Exactly the lines below starting at the line with "Valine was tried" and ending at the line with "## Round 6: position 30" are wanted, with both ends included. Leave out the pictures and add no other lines.
*** Data for this task Section Begins ***
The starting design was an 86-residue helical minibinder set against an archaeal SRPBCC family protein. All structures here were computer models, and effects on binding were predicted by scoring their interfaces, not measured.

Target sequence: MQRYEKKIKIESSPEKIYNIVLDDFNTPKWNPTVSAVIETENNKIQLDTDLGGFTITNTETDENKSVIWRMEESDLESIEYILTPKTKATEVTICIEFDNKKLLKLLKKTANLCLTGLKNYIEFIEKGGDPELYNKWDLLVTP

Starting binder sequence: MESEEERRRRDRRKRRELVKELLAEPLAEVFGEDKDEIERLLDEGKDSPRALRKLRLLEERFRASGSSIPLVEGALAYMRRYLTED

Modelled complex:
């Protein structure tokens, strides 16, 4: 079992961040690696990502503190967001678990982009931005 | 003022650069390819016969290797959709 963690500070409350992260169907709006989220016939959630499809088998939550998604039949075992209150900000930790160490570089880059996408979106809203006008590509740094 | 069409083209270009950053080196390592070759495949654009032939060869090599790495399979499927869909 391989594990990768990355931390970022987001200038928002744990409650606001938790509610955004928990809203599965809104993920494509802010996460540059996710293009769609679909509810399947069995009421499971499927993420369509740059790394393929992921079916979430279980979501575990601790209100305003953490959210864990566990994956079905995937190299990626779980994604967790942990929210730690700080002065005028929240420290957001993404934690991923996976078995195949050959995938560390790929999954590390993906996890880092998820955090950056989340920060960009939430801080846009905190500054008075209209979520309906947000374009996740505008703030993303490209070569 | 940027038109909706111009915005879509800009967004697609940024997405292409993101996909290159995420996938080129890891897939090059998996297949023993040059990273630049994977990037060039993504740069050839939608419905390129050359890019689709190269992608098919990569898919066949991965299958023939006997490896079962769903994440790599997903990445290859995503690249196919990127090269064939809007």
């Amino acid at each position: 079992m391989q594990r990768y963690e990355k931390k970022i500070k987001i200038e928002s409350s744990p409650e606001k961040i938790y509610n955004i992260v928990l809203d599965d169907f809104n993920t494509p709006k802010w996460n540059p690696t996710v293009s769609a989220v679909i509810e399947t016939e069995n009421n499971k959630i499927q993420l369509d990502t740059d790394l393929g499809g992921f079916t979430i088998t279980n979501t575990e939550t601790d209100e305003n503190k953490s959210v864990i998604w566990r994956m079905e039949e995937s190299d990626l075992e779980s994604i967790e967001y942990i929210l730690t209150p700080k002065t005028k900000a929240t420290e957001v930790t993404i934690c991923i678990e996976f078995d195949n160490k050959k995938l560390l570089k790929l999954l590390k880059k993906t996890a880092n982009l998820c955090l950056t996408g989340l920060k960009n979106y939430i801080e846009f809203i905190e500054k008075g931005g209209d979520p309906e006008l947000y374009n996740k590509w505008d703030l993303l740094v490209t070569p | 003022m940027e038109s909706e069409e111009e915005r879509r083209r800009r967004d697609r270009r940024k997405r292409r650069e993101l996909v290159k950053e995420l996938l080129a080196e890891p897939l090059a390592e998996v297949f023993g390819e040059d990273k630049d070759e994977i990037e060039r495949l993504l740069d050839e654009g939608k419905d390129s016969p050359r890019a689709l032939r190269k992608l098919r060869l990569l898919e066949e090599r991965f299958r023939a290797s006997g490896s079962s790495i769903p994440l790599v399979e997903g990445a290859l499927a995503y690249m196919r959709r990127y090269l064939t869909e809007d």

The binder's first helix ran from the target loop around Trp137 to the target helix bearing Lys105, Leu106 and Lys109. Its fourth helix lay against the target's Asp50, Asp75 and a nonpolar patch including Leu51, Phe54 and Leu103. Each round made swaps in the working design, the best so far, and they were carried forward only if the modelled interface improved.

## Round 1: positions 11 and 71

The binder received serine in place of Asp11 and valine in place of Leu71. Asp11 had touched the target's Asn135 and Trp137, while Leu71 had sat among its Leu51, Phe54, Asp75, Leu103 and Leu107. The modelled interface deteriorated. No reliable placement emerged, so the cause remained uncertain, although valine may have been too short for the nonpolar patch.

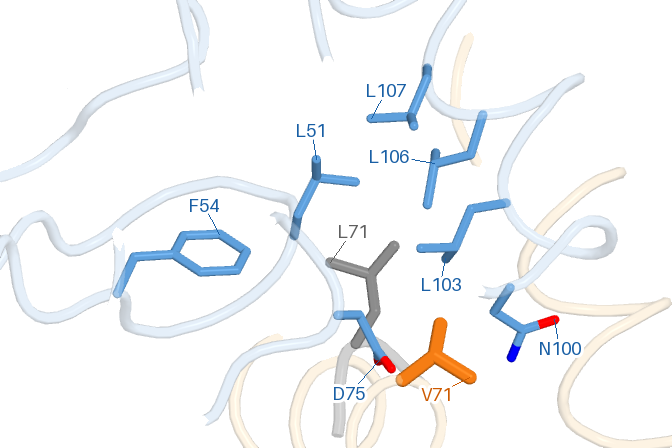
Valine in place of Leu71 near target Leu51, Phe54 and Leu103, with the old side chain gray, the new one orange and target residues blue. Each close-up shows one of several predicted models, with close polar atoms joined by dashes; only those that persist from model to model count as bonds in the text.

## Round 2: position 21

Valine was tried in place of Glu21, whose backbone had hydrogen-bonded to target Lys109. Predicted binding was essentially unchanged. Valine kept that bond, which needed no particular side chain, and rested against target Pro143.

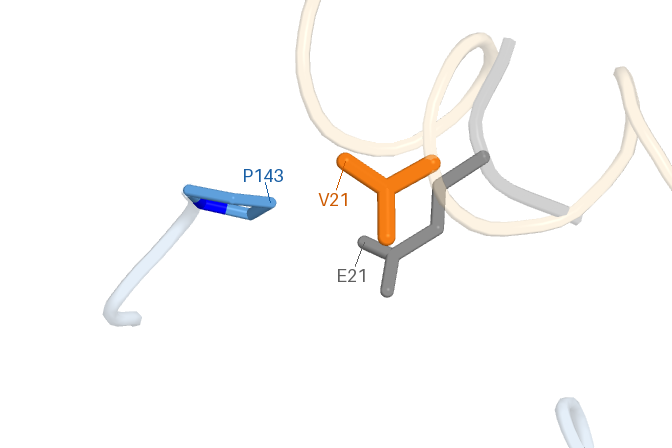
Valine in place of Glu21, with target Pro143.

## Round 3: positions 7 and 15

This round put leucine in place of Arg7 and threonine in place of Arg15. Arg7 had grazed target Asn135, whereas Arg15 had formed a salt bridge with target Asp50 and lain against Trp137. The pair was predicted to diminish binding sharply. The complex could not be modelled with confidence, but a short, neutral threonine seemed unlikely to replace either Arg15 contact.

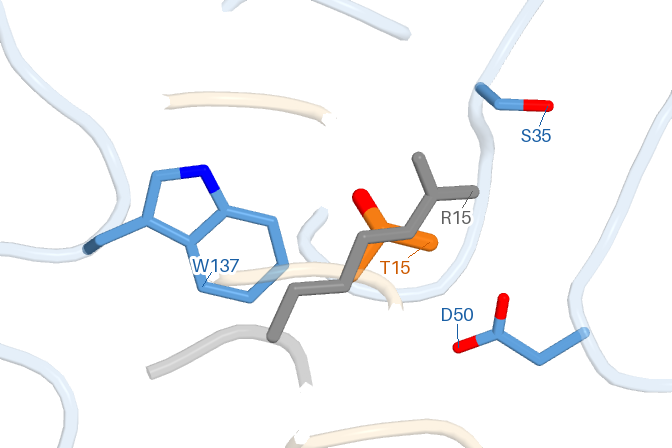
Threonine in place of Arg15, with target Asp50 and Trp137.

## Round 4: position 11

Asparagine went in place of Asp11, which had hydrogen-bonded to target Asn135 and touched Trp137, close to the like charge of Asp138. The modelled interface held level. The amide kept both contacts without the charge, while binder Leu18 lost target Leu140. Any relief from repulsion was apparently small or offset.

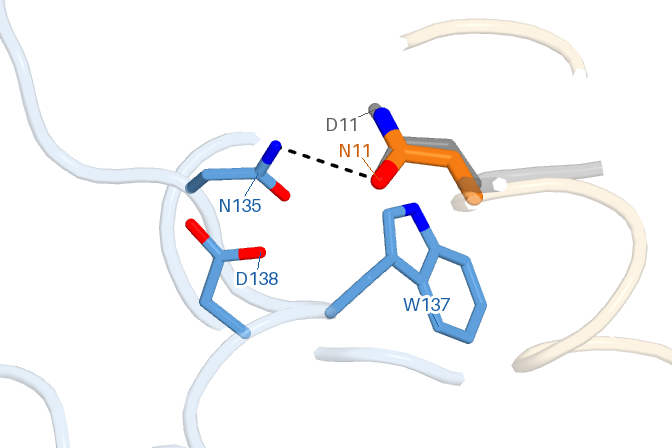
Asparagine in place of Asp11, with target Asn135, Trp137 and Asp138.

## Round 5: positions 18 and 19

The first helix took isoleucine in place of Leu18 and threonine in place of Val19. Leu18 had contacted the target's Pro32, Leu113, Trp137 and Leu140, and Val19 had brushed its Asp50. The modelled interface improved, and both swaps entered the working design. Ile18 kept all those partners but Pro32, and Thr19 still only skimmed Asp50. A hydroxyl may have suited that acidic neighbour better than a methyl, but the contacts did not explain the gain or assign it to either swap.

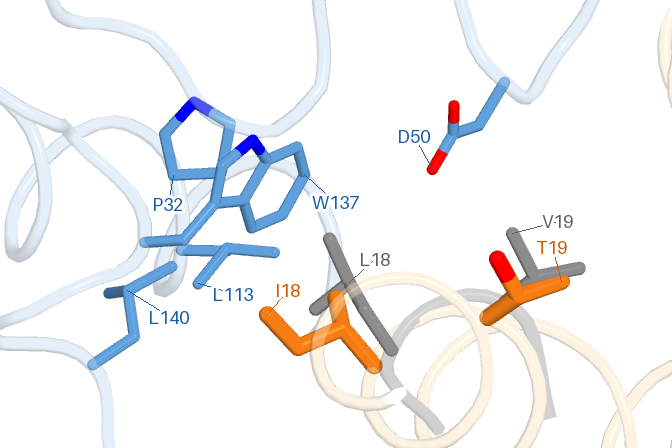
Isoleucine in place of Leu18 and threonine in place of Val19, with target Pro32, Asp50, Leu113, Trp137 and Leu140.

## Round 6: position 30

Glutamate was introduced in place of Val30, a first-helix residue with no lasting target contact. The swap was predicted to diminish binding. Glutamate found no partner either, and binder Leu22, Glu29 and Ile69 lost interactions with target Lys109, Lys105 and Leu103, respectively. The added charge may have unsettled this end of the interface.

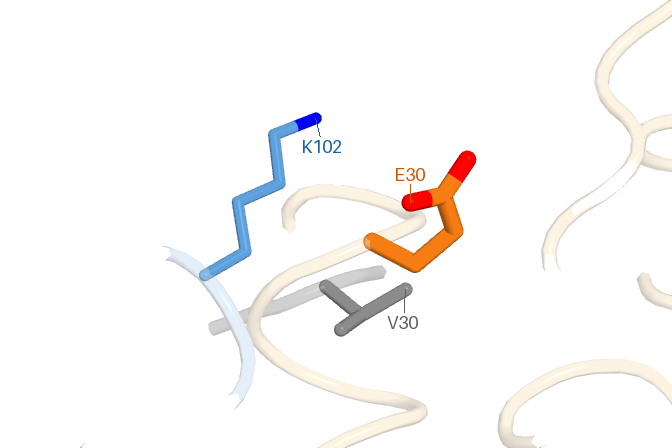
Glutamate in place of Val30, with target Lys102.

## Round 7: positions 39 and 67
*** Data for this task Section Ends ***
**Response to this exercise:**
Valine was tried in place of Glu21, whose backbone had hydrogen-bonded to target Lys109. Predicted binding was essentially unchanged. Valine kept that bond, which needed no particular side chain, and rested against target Pro143.

Valine in place of Glu21, with target Pro143.

## Round 3: positions 7 and 15

This round put leucine in place of Arg7 and threonine in place of Arg15. Arg7 had grazed target Asn135, whereas Arg15 had formed a salt bridge with target Asp50 and lain against Trp137. The pair was predicted to diminish binding sharply. The complex could not be modelled with confidence, but a short, neutral threonine seemed unlikely to replace either Arg15 contact.

Threonine in place of Arg15, with target Asp50 and Trp137.

## Round 4: position 11

Asparagine went in place of Asp11, which had hydrogen-bonded to target Asn135 and touched Trp137, close to the like charge of Asp138. The modelled interface held level. The amide kept both contacts without the charge, while binder Leu18 lost target Leu140. Any relief from repulsion was apparently small or offset.

Asparagine in place of Asp11, with target Asn135, Trp137 and Asp138.

## Round 5: positions 18 and 19

The first helix took isoleucine in place of Leu18 and threonine in place of Val19. Leu18 had contacted the target's Pro32, Leu113, Trp137 and Leu140, and Val19 had brushed its Asp50. The modelled interface improved, and both swaps entered the working design. Ile18 kept all those partners but Pro32, and Thr19 still only skimmed Asp50. A hydroxyl may have suited that acidic neighbour better than a methyl, but the contacts did not explain the gain or assign it to either swap.

Isoleucine in place of Leu18 and threonine in place of Val19, with target Pro32, Asp50, Leu113, Trp137 and Leu140.

## Round 6: position 30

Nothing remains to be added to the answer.